La giornata mondiale del cervello: dagli Usa nuove ricerche sul Parkinson

Sanitadomani.com – RICERCA: E’ dedicata al morbo di Parkinson, la giornata mondiale del Cervello dell’anno 2020. L’iniziativa, in calendario il 22 luglio, è creata dalla Federazione mondiale di Neurologia, insieme all’International Parkinson and Movement Disorder Society. Un modo per aumentare la consapevolezza su questa malattia neurodegenerativa, che colpisce più di sette milioni di persone nel mondo, la secondo malattia degenerativa dopo l’Alzheimer. In Italia, la stima dei malati di Parkinson è di 230mila persone.
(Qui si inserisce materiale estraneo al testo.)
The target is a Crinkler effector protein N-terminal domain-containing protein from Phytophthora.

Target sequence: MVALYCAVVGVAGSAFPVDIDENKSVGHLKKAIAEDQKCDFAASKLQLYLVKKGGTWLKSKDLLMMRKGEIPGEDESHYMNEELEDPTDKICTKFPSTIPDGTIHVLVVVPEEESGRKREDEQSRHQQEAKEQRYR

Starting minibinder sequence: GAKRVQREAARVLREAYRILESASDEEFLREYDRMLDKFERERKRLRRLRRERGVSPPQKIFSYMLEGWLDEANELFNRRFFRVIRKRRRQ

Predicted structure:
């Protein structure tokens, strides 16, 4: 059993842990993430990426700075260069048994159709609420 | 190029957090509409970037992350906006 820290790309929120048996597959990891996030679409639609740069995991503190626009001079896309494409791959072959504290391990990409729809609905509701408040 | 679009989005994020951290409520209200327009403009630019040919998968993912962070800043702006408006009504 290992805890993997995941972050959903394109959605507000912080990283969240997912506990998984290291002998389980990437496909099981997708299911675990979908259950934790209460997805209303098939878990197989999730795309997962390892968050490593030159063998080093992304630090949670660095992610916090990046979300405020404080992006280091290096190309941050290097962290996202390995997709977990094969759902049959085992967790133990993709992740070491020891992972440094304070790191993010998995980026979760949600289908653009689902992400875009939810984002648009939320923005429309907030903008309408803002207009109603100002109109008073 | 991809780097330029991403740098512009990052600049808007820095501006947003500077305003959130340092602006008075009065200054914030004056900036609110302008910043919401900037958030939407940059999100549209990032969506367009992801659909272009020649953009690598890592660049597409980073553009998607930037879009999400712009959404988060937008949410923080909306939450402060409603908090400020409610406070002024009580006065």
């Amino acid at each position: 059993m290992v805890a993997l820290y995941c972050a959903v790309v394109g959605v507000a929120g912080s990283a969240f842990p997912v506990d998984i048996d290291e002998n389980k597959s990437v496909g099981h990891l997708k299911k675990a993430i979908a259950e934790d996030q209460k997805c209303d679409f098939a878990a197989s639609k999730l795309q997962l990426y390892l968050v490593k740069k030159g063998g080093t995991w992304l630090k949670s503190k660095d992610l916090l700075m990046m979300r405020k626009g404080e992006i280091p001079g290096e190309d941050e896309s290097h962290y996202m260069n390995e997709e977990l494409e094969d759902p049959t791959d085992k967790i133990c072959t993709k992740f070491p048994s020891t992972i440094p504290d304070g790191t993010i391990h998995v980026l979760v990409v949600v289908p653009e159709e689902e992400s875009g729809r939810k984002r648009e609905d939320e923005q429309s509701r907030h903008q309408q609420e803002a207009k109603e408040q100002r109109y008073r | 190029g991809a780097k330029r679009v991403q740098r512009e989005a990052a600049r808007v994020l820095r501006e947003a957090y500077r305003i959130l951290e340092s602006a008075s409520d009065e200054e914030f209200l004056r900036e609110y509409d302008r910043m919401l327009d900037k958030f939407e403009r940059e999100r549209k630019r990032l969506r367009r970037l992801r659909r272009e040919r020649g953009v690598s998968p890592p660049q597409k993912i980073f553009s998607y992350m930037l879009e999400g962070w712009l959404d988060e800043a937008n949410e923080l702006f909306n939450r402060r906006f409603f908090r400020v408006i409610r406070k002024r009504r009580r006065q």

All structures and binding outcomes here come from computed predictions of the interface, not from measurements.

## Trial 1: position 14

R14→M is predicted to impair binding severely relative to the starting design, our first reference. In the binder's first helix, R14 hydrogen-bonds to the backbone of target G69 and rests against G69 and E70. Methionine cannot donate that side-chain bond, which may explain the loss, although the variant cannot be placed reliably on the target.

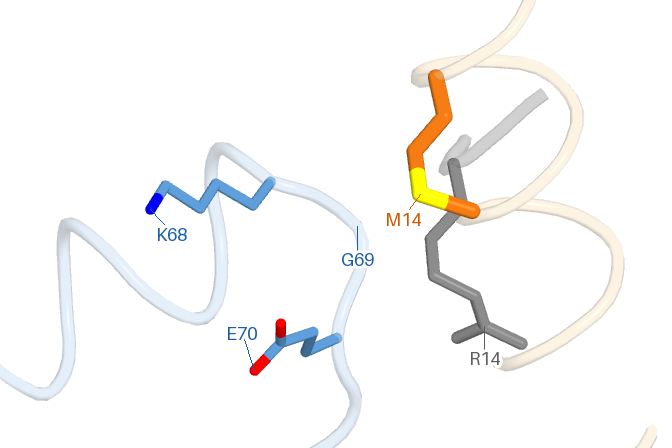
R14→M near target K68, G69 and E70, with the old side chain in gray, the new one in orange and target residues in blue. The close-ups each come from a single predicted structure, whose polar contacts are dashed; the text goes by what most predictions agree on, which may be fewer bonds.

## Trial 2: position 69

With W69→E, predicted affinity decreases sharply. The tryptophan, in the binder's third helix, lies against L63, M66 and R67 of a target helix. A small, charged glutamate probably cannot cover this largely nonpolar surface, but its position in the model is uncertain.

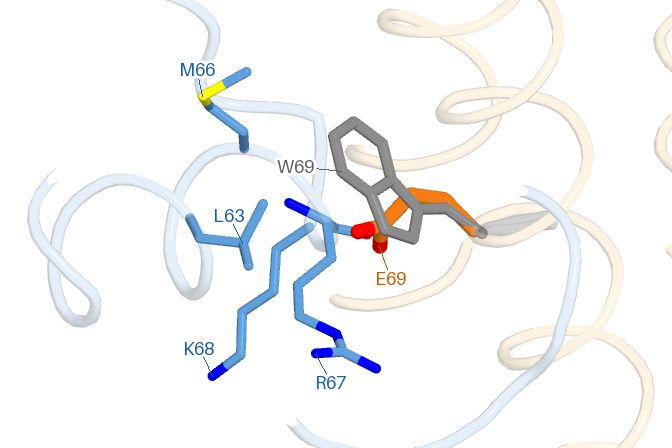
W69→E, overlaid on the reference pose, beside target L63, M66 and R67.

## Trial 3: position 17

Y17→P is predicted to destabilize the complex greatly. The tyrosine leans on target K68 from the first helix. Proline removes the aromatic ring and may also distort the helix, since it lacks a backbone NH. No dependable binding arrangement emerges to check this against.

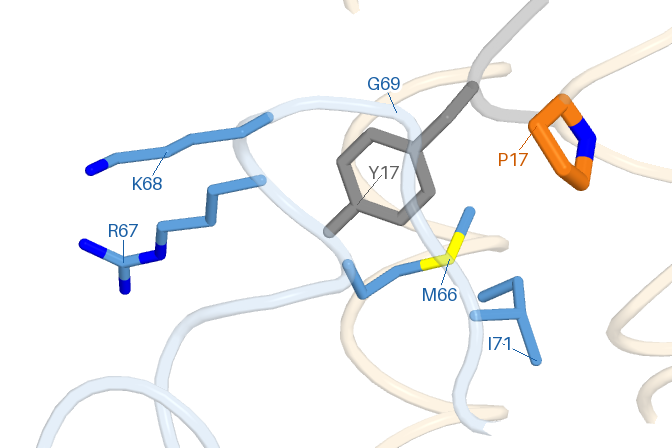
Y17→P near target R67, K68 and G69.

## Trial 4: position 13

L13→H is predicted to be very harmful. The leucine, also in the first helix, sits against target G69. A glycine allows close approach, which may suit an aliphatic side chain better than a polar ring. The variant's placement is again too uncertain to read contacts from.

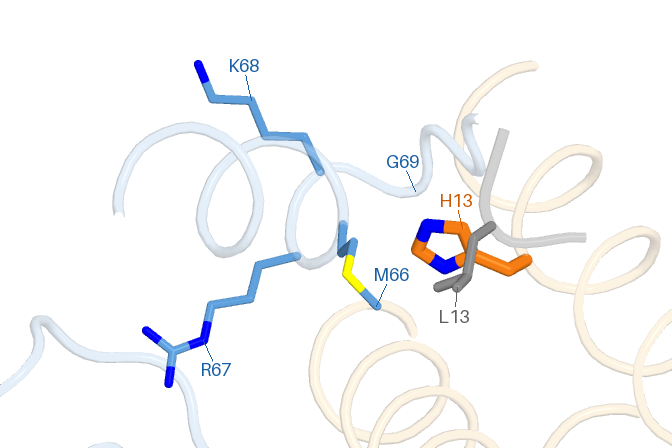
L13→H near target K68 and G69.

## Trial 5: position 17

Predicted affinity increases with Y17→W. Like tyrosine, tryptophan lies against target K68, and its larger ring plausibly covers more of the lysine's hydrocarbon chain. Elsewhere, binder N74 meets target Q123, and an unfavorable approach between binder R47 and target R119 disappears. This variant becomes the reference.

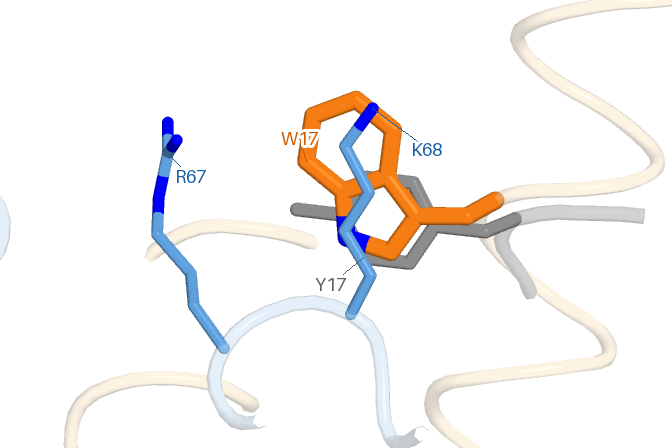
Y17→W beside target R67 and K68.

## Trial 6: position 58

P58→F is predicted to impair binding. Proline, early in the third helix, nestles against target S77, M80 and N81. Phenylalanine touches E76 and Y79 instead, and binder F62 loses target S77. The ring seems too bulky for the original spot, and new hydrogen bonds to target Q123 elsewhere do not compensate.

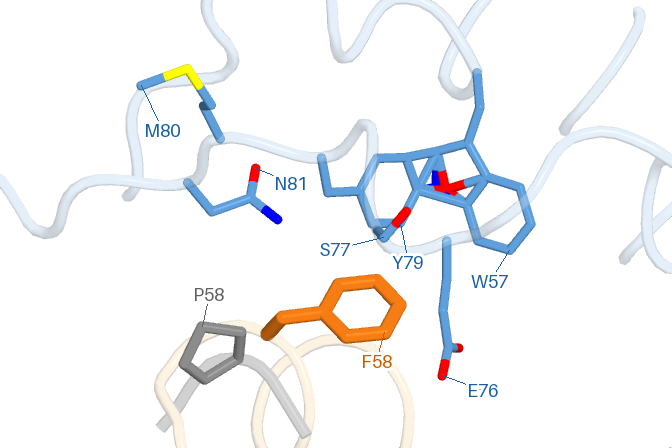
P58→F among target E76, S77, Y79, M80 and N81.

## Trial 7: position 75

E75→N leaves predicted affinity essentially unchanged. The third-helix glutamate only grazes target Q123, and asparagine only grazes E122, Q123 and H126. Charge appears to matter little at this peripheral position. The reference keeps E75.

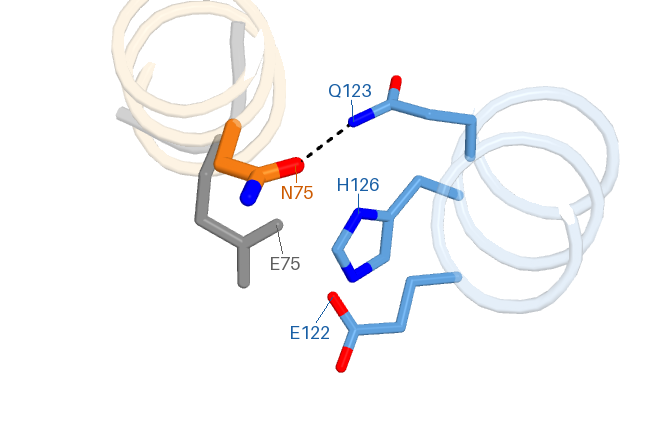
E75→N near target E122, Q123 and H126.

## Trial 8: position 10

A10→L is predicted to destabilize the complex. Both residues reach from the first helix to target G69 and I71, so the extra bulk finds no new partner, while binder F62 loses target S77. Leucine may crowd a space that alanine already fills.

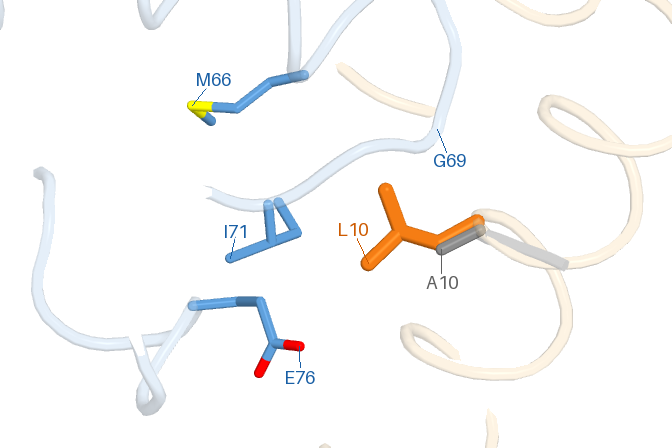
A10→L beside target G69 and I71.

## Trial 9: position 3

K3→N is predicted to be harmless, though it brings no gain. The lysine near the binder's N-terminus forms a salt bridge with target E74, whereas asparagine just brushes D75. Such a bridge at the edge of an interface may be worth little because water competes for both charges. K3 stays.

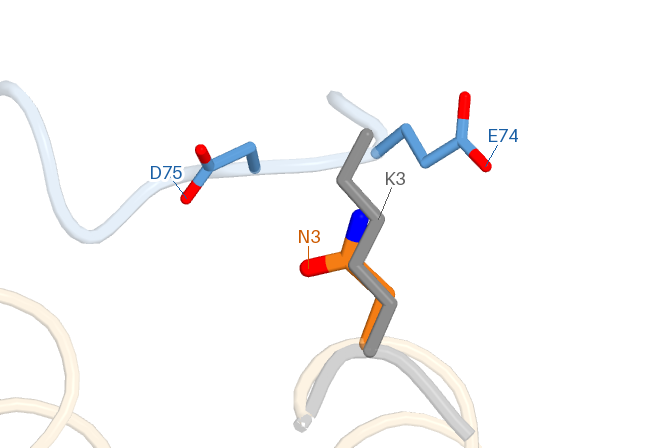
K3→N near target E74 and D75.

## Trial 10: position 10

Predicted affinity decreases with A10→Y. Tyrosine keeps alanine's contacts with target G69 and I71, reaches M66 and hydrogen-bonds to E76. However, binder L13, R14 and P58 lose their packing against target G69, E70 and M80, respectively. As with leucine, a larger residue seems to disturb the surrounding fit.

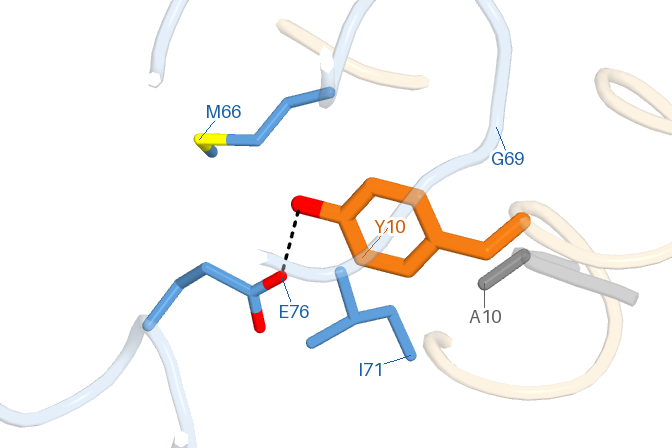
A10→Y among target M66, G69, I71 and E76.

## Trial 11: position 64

Il numero maggiore di casi si registra fra la popolazione anziana, ma è possibile che compaia anche in età giovanile. Ad oggi non esistono trattamenti o farmaci in grado di debellare il morbo, ma cure che ne tengano sotto controllo i sintomi. Un modo per donare ai pazienti una vita il più possibile normale, mentre la ricerca scientifica prosegue il suo percorso di scoperta.

Una buona notizia è arrivata dalla California. Un team dell’università di San Diego ha ottenuto stupefacenti risultati su alcuni topi che avevano sviluppato il morbo di Parkinson. La malattia provoca la morte dei neuroni che producono la dopamina, un neurotrasmettitore. Gli studiosi americani sono riusciti a convertire gli astrociti – un tipo di cellule del tessuto di sostegno neuronale – in neuroni che producono dopamina. I sintomi del Parkinson, come tremori o rigidità, sono spariti dai topi.

Gli scienziati stessi sono sorpresi dalla relativa facilità con cui hanno ottenuto un gran numero di nuovi neuroni. Questi ultimi hanno anche instaurato connessioni con il cervello.  Certo una eventuale sperimentazione clinica è ancora lontana, ma è una scoperta che può dire di più su questa malattia.